This patient most likely has a malignancy that has invaded the pleural space, causing an effusion. Although it is important to treat the underlying malignancy, the acute respiratory problem must be managed first. This patient's effusion had virtually no response to diuretics and a thoracentesis; therefore, he should have a chest tube placed. The chest tube is the best way to remove large volumes of pleural fluid, particularly when there is impairment of respiratory function. Pleurodesis is not possible until the fluid has been removed from the chest.

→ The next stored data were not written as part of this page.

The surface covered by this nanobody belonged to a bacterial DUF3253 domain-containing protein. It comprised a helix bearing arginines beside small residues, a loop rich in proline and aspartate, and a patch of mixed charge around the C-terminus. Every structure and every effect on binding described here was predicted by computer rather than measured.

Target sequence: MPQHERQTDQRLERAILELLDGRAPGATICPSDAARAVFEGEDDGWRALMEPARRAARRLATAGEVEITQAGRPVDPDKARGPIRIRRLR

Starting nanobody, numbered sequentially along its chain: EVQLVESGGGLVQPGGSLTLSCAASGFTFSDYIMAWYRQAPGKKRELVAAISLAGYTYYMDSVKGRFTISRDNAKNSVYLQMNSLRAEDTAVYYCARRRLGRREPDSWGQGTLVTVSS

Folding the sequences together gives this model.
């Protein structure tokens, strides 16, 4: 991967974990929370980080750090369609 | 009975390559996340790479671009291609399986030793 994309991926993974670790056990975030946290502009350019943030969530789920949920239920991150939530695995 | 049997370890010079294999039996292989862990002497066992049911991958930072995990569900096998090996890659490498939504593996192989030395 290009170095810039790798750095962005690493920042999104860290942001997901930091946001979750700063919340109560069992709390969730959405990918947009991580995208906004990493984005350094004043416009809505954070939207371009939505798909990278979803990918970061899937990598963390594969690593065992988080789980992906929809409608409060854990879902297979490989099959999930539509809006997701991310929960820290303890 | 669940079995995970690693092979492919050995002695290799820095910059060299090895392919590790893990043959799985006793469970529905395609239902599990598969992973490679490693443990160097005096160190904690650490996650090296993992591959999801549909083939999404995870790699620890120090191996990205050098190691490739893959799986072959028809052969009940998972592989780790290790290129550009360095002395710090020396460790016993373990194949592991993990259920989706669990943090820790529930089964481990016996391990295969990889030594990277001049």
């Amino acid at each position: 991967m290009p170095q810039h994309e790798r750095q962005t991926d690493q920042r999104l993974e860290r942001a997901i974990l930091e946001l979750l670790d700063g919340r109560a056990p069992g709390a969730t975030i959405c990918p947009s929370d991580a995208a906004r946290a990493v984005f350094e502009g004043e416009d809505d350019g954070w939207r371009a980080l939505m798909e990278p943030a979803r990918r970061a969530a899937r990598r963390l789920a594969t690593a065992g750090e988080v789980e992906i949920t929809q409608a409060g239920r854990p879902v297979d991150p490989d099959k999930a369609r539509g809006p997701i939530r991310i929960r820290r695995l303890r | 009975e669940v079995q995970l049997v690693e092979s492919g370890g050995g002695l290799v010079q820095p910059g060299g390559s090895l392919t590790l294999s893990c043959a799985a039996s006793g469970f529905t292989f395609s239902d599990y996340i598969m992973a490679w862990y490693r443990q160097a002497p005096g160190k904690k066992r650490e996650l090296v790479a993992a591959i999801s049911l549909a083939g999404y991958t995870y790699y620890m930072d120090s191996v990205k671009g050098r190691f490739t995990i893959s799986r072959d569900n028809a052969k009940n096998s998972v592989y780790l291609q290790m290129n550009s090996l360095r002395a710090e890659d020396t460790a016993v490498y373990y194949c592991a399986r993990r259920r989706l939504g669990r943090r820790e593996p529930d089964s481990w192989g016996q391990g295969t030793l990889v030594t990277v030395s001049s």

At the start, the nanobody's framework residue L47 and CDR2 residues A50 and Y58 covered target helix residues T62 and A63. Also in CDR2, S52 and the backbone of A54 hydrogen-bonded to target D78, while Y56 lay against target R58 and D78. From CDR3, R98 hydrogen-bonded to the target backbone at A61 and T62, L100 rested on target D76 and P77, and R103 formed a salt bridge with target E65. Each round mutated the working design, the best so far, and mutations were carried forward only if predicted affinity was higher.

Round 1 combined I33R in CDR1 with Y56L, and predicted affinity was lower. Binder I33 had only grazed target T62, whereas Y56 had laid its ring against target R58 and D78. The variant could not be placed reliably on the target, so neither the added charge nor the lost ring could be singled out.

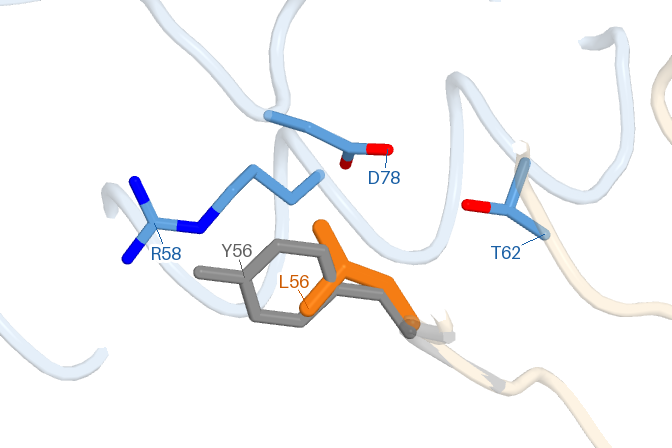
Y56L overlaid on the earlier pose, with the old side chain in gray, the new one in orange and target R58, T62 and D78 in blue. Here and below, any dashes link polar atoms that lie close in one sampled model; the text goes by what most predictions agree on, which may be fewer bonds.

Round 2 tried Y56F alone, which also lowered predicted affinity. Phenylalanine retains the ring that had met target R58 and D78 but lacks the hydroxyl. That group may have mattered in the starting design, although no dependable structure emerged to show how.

Otherwise, the visceral and parietal pleura are not apposed or close enough to each other, and they will not adhere to each other. Chemotherapy and radiation will not work rapidly enough to decrease the volume of fluid that is accumulating.

Topic:

Pulmonary

Record # 71

Question/Fact:

A 40-year-old obese African American woman is found to have developed a severe, uniform, erythematous, desquamatous rash, fever, increased liver function tests, and eosinophilia. The patient looks toxic. The patient has a past medical history of renal insufficiency secondary to poorly controlled hypertension, migraine headaches, gout, and systemic lupus erythematous. The patient is on a number of medications to treat her various illnesses. Which of the following medications is the most likely cause of these symptoms?

(A) Amlodipine
(B) Prednisone
(C) Sumatriptan
(D) Allopurinol
(E) Colchicine

Answer:

(D) Allopurinol

Explanation:

Allopurinol is a xanthine-oxidase inhibitor and is the drug of choice to prevent attacks of gout if the patient has a history of renal stones or renal insufficiency. However, the adverse effects of allopurinol are more severe than with other drugs and can include a severe toxicity syndrome, including eosinophilia, hepatitis, decreased renal function, an erythematous desquamative rash, and, occasionally, a vasculitis. This most commonly occurs in patients with a pre-existing renal dysfunction. When starting any antihyperuricemic agent, it is always important to inform the patient that an acute attack of gout may be precipitated due to a rapid change in the uric-acid concentration.

Topic:

Rheumatology

Record # 72

Question/Fact:

A 57-year-old Greek man presents to your office for an initial visit. He has no symptoms and feels generally well. He has no past medical history and denies taking any medications. On physical examination, there is no jaundice, and his abdomen is soft and nontender. Blood pressure is 110/70 mm Hg; and pulse is 76/min. Rectal examination shows guaiac-negative, brown-appearing stool, and there is no evidence of hemorrhoids. Laboratory studies reveal the following:

Hemoglobin: 10.6 g/dL
Hematocrit: 32%
Platelets: 350,000/mm3
MCV: 65 FL
RBC: 6.8 million/mm3 (normal 4.2-5.9 million/mm3)
Reticulocyte index: 2.8
RDW: 14% (normal 13-15%)

What is the most accurate test to confirm your diagnosis?

(A) Complete iron studies
(B) Bone marrow biopsy
(C) Peripheral smear
(D) Hemoglobin electrophoresis
(E) Colonoscopy

Answer:

(D) Hemoglobin electrophoresis

Explanation:

This patient most likely has the beta-thalassemia trait. He has a moderate anemia in the absence of symptoms. His mean corpuscular volume (MCV) is profoundly low, but because his red cell count is elevated, the hemoglobin and hematocrit are only modestly decreased. The reticulocyte count is somewhat elevated, which would be unusual for either iron-deficiency anemia or anemia of chronic disease. A normal red cell distribution width (RDW) goes against iron-deficiency anemia as well, in which the RDW is usually elevated because the newer cells are smaller than the older cells because the level of iron deficiency is greater in the newer cells.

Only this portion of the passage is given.